● **Action item**: The entries below should be copied exactly and completely.

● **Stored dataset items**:
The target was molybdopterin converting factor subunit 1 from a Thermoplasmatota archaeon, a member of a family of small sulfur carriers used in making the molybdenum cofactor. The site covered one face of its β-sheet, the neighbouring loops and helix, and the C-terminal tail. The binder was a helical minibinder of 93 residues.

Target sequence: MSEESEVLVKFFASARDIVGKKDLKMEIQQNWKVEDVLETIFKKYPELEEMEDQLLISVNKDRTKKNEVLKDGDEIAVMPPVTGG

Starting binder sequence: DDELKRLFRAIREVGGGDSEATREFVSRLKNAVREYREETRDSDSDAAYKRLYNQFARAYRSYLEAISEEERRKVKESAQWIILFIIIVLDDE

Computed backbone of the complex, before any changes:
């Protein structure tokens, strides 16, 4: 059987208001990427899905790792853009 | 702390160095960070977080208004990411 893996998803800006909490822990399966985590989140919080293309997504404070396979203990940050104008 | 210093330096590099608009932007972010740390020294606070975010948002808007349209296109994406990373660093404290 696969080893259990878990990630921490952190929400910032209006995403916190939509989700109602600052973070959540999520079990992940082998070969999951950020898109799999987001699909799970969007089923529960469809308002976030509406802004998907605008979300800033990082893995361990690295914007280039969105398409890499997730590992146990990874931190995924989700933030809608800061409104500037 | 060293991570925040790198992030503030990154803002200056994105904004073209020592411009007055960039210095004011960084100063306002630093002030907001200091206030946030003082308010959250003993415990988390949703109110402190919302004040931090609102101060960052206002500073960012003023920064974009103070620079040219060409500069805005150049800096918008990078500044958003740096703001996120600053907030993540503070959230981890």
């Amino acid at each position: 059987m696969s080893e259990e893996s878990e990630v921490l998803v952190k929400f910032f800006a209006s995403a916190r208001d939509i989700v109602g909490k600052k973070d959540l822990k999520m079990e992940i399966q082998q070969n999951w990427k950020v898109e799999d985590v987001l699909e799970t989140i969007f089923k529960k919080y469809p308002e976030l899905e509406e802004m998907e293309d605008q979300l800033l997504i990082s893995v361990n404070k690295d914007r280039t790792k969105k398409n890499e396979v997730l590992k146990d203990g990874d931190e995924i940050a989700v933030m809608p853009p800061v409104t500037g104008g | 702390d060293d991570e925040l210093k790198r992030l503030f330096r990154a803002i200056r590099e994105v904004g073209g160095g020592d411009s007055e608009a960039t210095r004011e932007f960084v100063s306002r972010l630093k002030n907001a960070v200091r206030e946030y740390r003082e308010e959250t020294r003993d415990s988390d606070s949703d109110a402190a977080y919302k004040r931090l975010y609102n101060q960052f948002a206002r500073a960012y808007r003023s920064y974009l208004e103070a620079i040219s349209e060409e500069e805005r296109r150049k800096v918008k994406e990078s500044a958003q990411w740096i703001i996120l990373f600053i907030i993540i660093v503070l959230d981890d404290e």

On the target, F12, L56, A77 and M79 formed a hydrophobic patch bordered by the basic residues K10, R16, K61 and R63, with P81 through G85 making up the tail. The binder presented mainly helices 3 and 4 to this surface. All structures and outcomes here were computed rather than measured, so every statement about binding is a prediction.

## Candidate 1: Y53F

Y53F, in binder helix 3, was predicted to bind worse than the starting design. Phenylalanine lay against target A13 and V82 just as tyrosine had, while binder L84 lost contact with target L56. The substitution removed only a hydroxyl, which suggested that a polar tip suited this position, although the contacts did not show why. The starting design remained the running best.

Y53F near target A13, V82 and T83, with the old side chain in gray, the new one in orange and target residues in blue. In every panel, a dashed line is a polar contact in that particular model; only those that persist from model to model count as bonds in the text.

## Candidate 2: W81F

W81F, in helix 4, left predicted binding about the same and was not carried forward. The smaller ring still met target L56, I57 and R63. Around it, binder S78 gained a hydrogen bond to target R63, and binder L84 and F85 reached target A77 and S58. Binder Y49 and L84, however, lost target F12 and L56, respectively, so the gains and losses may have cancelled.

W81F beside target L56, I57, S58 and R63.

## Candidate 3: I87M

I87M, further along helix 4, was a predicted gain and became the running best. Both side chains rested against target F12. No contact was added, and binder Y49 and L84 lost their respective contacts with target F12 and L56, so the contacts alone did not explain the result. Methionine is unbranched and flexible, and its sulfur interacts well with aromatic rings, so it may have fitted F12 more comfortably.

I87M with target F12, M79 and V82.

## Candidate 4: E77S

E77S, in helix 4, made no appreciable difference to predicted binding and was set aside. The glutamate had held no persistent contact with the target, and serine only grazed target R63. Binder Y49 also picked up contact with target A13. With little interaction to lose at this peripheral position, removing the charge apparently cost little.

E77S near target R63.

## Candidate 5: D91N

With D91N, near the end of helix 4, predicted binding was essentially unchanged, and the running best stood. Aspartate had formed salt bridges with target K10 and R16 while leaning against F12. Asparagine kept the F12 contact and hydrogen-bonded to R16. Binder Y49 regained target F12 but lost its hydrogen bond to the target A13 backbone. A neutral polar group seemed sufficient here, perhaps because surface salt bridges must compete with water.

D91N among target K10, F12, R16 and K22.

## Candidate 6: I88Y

● **Output of the task**:
The target was molybdopterin converting factor subunit 1 from a Thermoplasmatota archaeon, a member of a family of small sulfur carriers used in making the molybdenum cofactor. The site covered one face of its β-sheet, the neighbouring loops and helix, and the C-terminal tail. The binder was a helical minibinder of 93 residues.

Target sequence: MSEESEVLVKFFASARDIVGKKDLKMEIQQNWKVEDVLETIFKKYPELEEMEDQLLISVNKDRTKKNEVLKDGDEIAVMPPVTGG

Starting binder sequence: DDELKRLFRAIREVGGGDSEATREFVSRLKNAVREYREETRDSDSDAAYKRLYNQFARAYRSYLEAISEEERRKVKESAQWIILFIIIVLDDE

Computed backbone of the complex, before any changes:
């Protein structure tokens, strides 16, 4: 059987208001990427899905790792853009 | 702390160095960070977080208004990411 893996998803800006909490822990399966985590989140919080293309997504404070396979203990940050104008 | 210093330096590099608009932007972010740390020294606070975010948002808007349209296109994406990373660093404290 696969080893259990878990990630921490952190929400910032209006995403916190939509989700109602600052973070959540999520079990992940082998070969999951950020898109799999987001699909799970969007089923529960469809308002976030509406802004998907605008979300800033990082893995361990690295914007280039969105398409890499997730590992146990990874931190995924989700933030809608800061409104500037 | 060293991570925040790198992030503030990154803002200056994105904004073209020592411009007055960039210095004011960084100063306002630093002030907001200091206030946030003082308010959250003993415990988390949703109110402190919302004040931090609102101060960052206002500073960012003023920064974009103070620079040219060409500069805005150049800096918008990078500044958003740096703001996120600053907030993540503070959230981890």
């Amino acid at each position: 059987m696969s080893e259990e893996s878990e990630v921490l998803v952190k929400f910032f800006a209006s995403a916190r208001d939509i989700v109602g909490k600052k973070d959540l822990k999520m079990e992940i399966q082998q070969n999951w990427k950020v898109e799999d985590v987001l699909e799970t989140i969007f089923k529960k919080y469809p308002e976030l899905e509406e802004m998907e293309d605008q979300l800033l997504i990082s893995v361990n404070k690295d914007r280039t790792k969105k398409n890499e396979v997730l590992k146990d203990g990874d931190e995924i940050a989700v933030m809608p853009p800061v409104t500037g104008g | 702390d060293d991570e925040l210093k790198r992030l503030f330096r990154a803002i200056r590099e994105v904004g073209g160095g020592d411009s007055e608009a960039t210095r004011e932007f960084v100063s306002r972010l630093k002030n907001a960070v200091r206030e946030y740390r003082e308010e959250t020294r003993d415990s988390d606070s949703d109110a402190a977080y919302k004040r931090l975010y609102n101060q960052f948002a206002r500073a960012y808007r003023s920064y974009l208004e103070a620079i040219s349209e060409e500069e805005r296109r150049k800096v918008k994406e990078s500044a958003q990411w740096i703001i996120l990373f600053i907030i993540i660093v503070l959230d981890d404290e």

On the target, F12, L56, A77 and M79 formed a hydrophobic patch bordered by the basic residues K10, R16, K61 and R63, with P81 through G85 making up the tail. The binder presented mainly helices 3 and 4 to this surface. All structures and outcomes here were computed rather than measured, so every statement about binding is a prediction.

## Candidate 1: Y53F

Y53F, in binder helix 3, was predicted to bind worse than the starting design. Phenylalanine lay against target A13 and V82 just as tyrosine had, while binder L84 lost contact with target L56. The substitution removed only a hydroxyl, which suggested that a polar tip suited this position, although the contacts did not show why. The starting design remained the running best.

Y53F near target A13, V82 and T83, with the old side chain in gray, the new one in orange and target residues in blue. In every panel, a dashed line is a polar contact in that particular model; only those that persist from model to model count as bonds in the text.

## Candidate 2: W81F

W81F, in helix 4, left predicted binding about the same and was not carried forward. The smaller ring still met target L56, I57 and R63. Around it, binder S78 gained a hydrogen bond to target R63, and binder L84 and F85 reached target A77 and S58. Binder Y49 and L84, however, lost target F12 and L56, respectively, so the gains and losses may have cancelled.

W81F beside target L56, I57, S58 and R63.

## Candidate 3: I87M

I87M, further along helix 4, was a predicted gain and became the running best. Both side chains rested against target F12. No contact was added, and binder Y49 and L84 lost their respective contacts with target F12 and L56, so the contacts alone did not explain the result. Methionine is unbranched and flexible, and its sulfur interacts well with aromatic rings, so it may have fitted F12 more comfortably.

I87M with target F12, M79 and V82.

## Candidate 4: E77S

E77S, in helix 4, made no appreciable difference to predicted binding and was set aside. The glutamate had held no persistent contact with the target, and serine only grazed target R63. Binder Y49 also picked up contact with target A13. With little interaction to lose at this peripheral position, removing the charge apparently cost little.

E77S near target R63.

## Candidate 5: D91N

With D91N, near the end of helix 4, predicted binding was essentially unchanged, and the running best stood. Aspartate had formed salt bridges with target K10 and R16 while leaning against F12. Asparagine kept the F12 contact and hydrogen-bonded to R16. Binder Y49 regained target F12 but lost its hydrogen bond to the target A13 backbone. A neutral polar group seemed sufficient here, perhaps because surface salt bridges must compete with water.

D91N among target K10, F12, R16 and K22.

## Candidate 6: I88Y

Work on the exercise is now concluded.